#### Exercise inputs

==========

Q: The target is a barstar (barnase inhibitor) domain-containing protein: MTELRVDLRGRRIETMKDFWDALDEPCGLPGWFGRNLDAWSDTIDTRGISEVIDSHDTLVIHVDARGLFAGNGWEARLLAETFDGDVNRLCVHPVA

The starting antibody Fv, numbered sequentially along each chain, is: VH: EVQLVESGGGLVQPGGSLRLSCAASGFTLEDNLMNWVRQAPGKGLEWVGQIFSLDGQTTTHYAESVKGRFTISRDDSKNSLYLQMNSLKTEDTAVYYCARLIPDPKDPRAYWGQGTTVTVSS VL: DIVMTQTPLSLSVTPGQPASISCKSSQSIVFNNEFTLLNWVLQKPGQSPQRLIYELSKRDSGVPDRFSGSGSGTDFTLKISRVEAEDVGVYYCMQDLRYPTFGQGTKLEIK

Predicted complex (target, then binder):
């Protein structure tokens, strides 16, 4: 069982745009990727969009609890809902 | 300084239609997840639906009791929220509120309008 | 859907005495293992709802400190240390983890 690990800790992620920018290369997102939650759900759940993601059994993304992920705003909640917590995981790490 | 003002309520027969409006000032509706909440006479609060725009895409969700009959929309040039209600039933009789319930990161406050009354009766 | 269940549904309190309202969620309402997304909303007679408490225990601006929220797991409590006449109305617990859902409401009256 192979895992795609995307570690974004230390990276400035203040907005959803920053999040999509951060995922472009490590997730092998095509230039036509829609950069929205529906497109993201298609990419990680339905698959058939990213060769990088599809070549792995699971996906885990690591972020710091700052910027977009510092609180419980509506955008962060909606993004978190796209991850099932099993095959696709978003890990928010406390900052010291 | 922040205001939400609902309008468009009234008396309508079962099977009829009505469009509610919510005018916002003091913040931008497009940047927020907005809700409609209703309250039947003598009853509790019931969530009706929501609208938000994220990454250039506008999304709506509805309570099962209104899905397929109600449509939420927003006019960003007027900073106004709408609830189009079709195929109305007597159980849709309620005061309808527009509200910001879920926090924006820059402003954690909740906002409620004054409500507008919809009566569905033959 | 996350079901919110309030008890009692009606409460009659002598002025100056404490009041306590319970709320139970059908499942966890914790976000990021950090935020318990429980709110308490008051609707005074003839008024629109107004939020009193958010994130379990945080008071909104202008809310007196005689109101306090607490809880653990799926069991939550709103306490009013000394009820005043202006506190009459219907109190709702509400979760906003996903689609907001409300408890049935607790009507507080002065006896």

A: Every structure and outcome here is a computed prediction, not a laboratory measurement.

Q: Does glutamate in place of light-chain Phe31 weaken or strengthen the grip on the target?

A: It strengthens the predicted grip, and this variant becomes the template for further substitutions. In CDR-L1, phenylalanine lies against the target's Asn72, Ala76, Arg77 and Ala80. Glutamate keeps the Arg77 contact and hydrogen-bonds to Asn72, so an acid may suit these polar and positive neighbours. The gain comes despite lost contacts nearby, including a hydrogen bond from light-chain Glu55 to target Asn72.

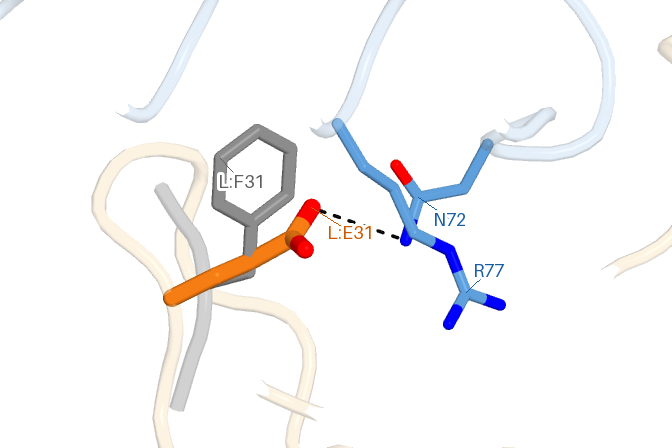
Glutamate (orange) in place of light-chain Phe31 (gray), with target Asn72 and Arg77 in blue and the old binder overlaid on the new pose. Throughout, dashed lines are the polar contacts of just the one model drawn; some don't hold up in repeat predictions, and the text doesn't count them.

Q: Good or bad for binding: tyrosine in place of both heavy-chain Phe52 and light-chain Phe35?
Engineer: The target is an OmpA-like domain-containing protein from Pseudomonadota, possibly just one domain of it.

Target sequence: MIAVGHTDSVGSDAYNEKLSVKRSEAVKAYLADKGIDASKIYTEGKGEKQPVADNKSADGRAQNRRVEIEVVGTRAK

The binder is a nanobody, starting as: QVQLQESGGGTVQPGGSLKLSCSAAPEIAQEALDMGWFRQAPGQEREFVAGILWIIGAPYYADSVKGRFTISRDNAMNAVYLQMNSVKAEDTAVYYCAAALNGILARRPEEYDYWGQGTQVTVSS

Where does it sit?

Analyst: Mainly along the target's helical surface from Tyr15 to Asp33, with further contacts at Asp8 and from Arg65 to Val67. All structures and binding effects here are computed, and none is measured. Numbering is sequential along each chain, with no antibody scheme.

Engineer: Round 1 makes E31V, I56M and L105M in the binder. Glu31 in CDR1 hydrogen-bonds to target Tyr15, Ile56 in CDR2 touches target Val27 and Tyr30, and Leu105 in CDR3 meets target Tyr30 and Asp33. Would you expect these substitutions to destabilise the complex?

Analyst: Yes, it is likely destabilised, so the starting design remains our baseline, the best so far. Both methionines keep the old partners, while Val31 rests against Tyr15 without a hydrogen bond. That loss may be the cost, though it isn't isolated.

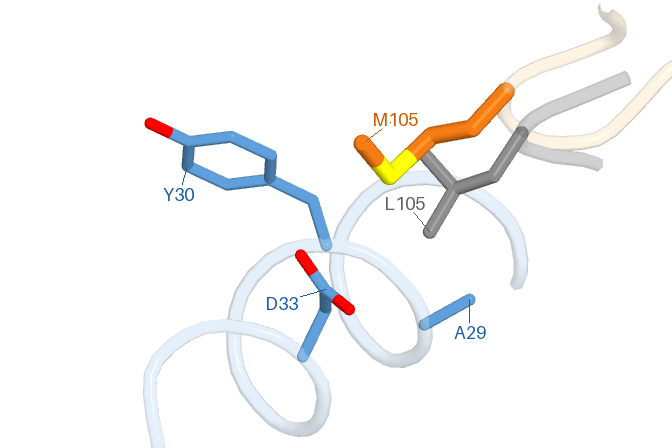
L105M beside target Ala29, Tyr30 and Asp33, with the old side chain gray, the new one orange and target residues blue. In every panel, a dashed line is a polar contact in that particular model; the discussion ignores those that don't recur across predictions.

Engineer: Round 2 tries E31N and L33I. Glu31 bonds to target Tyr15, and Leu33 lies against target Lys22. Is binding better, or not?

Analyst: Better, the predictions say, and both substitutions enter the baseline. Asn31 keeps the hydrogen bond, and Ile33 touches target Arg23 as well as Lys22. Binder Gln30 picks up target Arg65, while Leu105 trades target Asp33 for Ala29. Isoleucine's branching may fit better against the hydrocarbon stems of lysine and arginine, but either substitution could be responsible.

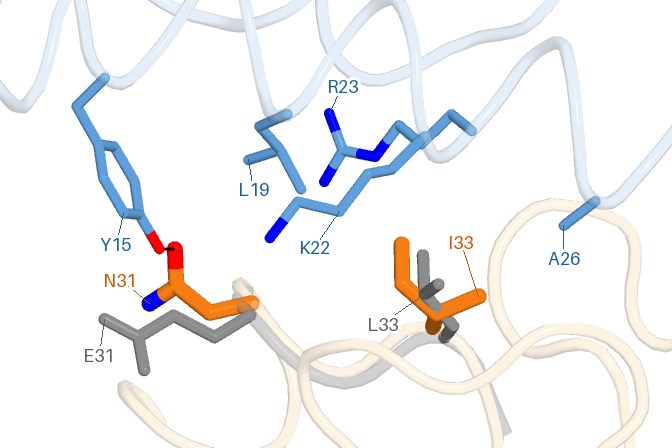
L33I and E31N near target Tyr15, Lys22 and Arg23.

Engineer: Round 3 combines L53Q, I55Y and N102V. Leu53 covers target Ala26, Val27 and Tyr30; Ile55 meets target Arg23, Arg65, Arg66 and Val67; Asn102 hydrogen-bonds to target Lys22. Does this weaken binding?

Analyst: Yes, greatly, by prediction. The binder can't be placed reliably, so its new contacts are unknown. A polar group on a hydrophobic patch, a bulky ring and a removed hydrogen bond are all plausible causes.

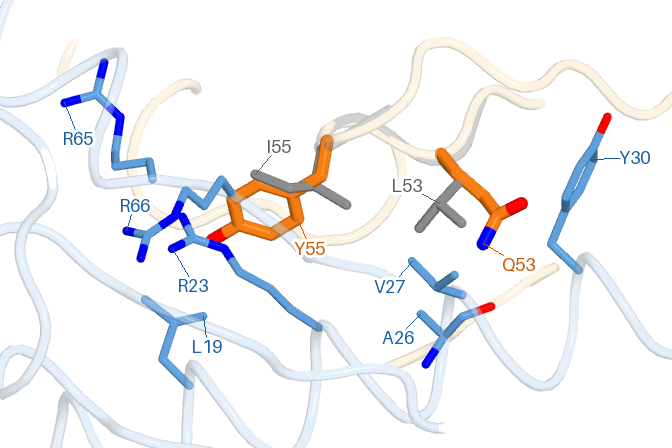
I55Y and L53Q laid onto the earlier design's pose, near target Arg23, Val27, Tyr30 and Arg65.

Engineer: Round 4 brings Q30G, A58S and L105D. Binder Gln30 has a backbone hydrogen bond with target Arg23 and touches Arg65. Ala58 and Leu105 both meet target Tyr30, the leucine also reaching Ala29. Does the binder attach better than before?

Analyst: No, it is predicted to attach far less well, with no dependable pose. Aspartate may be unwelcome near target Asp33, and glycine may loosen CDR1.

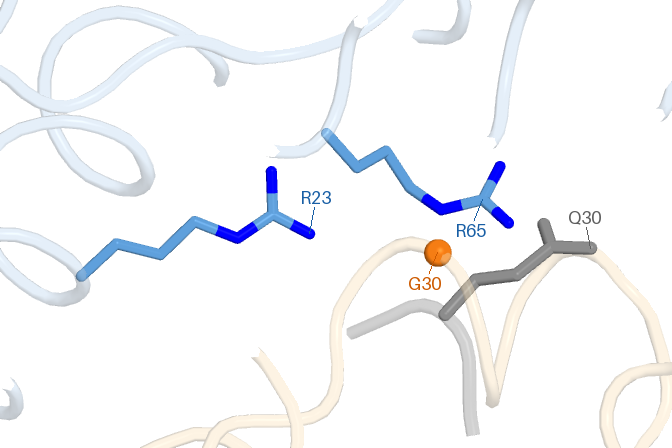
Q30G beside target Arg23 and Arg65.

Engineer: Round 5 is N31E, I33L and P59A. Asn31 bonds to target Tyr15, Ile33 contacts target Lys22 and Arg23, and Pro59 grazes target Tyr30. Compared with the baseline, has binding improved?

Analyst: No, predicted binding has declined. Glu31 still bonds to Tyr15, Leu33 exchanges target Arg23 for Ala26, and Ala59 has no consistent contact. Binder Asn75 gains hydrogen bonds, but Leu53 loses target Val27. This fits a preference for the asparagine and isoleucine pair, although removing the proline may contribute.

==========

Leave out the images and write out the lines above exactly, from the one with "Engineer: Round 2" up to and including the one with "L33I and E31N".

#### Written response
Engineer: Round 2 tries E31N and L33I. Glu31 bonds to target Tyr15, and Leu33 lies against target Lys22. Is binding better, or not?

Analyst: Better, the predictions say, and both substitutions enter the baseline. Asn31 keeps the hydrogen bond, and Ile33 touches target Arg23 as well as Lys22. Binder Gln30 picks up target Arg65, while Leu105 trades target Asp33 for Ala29. Isoleucine's branching may fit better against the hydrocarbon stems of lysine and arginine, but either substitution could be responsible.

L33I and E31N near target Tyr15, Lys22 and Arg23.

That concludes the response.